Ante un tribunal inglés se dirime una demanda por apropiación indebida contra Dan Brown, el autor de El código Da Vinci, novela de éxito mundial y cima del esoterismo pueblerino. Los demandantes alegan que hace años ellos ya habían lanzado la especie de que Jesucristo y María Magdalena eran pareja de hecho y con prole, teoría que ahora constituye el meollo argumental de la obra en litigio.
Al parecer, los demandantes no acusan a Dan Brown de plagio, ya que plagio, en rigor, no existe. Y no creo que basen su reclamación en el aspecto teórico del asunto, porque a estas alturas Jesucristo y María Magdalena están libres de derechos.

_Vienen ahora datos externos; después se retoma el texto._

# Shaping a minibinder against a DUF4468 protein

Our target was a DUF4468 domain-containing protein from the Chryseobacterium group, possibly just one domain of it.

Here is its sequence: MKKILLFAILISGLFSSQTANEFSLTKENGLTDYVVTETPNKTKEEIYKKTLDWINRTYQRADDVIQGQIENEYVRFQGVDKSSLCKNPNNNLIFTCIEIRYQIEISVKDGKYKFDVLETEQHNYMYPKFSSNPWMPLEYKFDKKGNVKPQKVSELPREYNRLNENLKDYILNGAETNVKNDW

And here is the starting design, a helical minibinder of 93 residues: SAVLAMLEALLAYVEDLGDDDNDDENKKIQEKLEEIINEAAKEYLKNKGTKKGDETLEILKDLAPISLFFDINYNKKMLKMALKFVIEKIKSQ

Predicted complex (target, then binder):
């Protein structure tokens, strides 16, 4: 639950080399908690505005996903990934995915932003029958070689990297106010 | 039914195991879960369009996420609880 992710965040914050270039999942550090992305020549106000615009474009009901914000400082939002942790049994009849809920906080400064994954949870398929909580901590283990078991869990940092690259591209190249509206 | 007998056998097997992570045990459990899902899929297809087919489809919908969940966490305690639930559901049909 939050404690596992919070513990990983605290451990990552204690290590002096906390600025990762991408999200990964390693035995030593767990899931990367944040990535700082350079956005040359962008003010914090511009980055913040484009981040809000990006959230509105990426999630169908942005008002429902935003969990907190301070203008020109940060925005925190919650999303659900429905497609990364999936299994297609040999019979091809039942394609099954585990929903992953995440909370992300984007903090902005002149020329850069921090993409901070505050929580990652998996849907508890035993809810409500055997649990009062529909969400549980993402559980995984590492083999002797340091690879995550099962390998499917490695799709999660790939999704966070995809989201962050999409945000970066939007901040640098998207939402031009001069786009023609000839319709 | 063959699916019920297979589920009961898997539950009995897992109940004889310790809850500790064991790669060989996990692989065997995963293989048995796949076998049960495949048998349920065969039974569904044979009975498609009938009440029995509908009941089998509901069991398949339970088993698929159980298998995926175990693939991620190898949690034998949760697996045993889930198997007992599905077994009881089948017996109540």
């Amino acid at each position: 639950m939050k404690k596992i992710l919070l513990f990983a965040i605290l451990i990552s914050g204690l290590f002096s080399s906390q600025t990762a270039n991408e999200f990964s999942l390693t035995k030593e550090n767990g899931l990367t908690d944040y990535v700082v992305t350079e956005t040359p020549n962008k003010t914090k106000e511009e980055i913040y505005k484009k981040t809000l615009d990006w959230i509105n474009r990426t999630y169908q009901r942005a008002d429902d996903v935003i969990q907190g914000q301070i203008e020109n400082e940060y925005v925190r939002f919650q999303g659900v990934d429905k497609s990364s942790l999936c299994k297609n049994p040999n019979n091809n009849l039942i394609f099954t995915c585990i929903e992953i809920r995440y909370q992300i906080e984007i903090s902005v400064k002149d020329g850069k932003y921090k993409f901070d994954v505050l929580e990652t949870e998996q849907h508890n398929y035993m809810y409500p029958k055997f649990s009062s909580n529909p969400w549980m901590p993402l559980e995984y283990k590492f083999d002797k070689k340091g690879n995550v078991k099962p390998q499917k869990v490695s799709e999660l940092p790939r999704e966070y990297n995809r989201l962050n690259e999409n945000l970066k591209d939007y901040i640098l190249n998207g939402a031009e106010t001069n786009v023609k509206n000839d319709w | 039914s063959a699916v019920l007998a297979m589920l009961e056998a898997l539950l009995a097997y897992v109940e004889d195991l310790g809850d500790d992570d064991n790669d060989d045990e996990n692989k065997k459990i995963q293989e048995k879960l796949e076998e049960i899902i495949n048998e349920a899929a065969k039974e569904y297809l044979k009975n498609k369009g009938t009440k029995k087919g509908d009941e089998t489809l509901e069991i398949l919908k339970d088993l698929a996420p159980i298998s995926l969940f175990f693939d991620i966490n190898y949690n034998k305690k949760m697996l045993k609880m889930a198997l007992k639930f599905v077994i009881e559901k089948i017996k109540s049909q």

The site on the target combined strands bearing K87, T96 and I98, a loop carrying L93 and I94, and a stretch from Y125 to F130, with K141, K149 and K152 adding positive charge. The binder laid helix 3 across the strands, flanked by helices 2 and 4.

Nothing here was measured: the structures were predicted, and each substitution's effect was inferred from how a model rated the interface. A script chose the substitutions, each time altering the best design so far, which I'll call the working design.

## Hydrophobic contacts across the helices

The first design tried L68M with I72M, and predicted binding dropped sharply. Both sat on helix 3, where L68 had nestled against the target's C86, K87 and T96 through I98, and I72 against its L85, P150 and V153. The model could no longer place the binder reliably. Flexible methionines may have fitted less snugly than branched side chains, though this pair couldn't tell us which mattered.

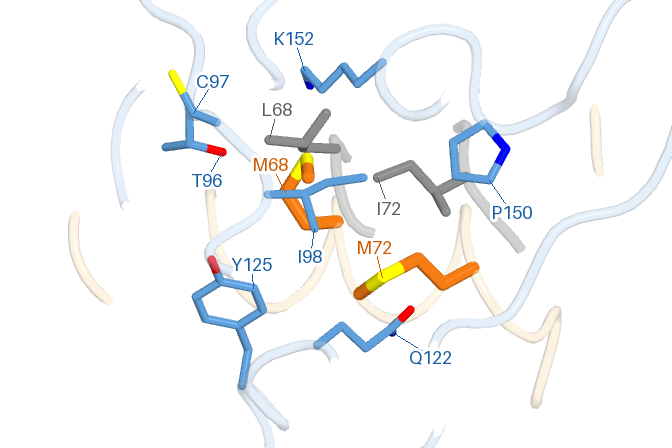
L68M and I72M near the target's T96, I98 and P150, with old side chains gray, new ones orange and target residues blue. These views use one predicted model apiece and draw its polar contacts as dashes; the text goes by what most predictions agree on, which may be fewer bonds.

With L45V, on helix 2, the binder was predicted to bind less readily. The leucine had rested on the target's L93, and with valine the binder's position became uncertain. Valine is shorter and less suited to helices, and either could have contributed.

Sobre él se ha escrito una barbaridad; sobre María Magdalena no tanto, pero también mucho, porque en los evangelios hace una aparición breve, pero tan sugerente que ha provocado infinidad de especulaciones desde los mismos albores del cristianismo. El encuentro matutino y post mortem de los dos en un jardín solitario es un episodio de exacerbado romanticismo que, por añadidura, plantea insondables enigmas religiosos, en la medida en que sugiere una relación profunda que no tiene que ser forzosamente matrimonial, aunque está cargada de erotismo o, al menos, de emoción y afecto.
De modo que en estos dos terrenos los demandantes llevan las de perder. Ahora bien, en el terreno de las chorradas no hay duda de que les asiste la razón, y eso es, en definitiva, lo que el libro ofrece. Bien es verdad que corresponde al demandado el mérito de haber construido, con la presunta apropiación, un libro entero sobre la base de presuponer al lector un nivel de simpleza e ignorancia abismal, y un deseo genuino de asimilar tópicos y necedades sobre la Iglesia, el arte y la historia, explicados a bebés. Por supuesto, hacer accesibles a los tontos los misterios de la religión y la cultura es un insulto a la religión, a la cultura y a los tontos, pero por lo visto vende bien. Y ahí sí que hay apropiación. Claro que a esto se puede responder citando otro best-seller: al principio de Ana Karénina, Tolstói dice que todas las familias felices son iguales y cada familia infeliz lo es a su modo; con las novelas ocurre lo contrario: todas las buenas son distintas entre sí, pero las malas se parecen muchísimo.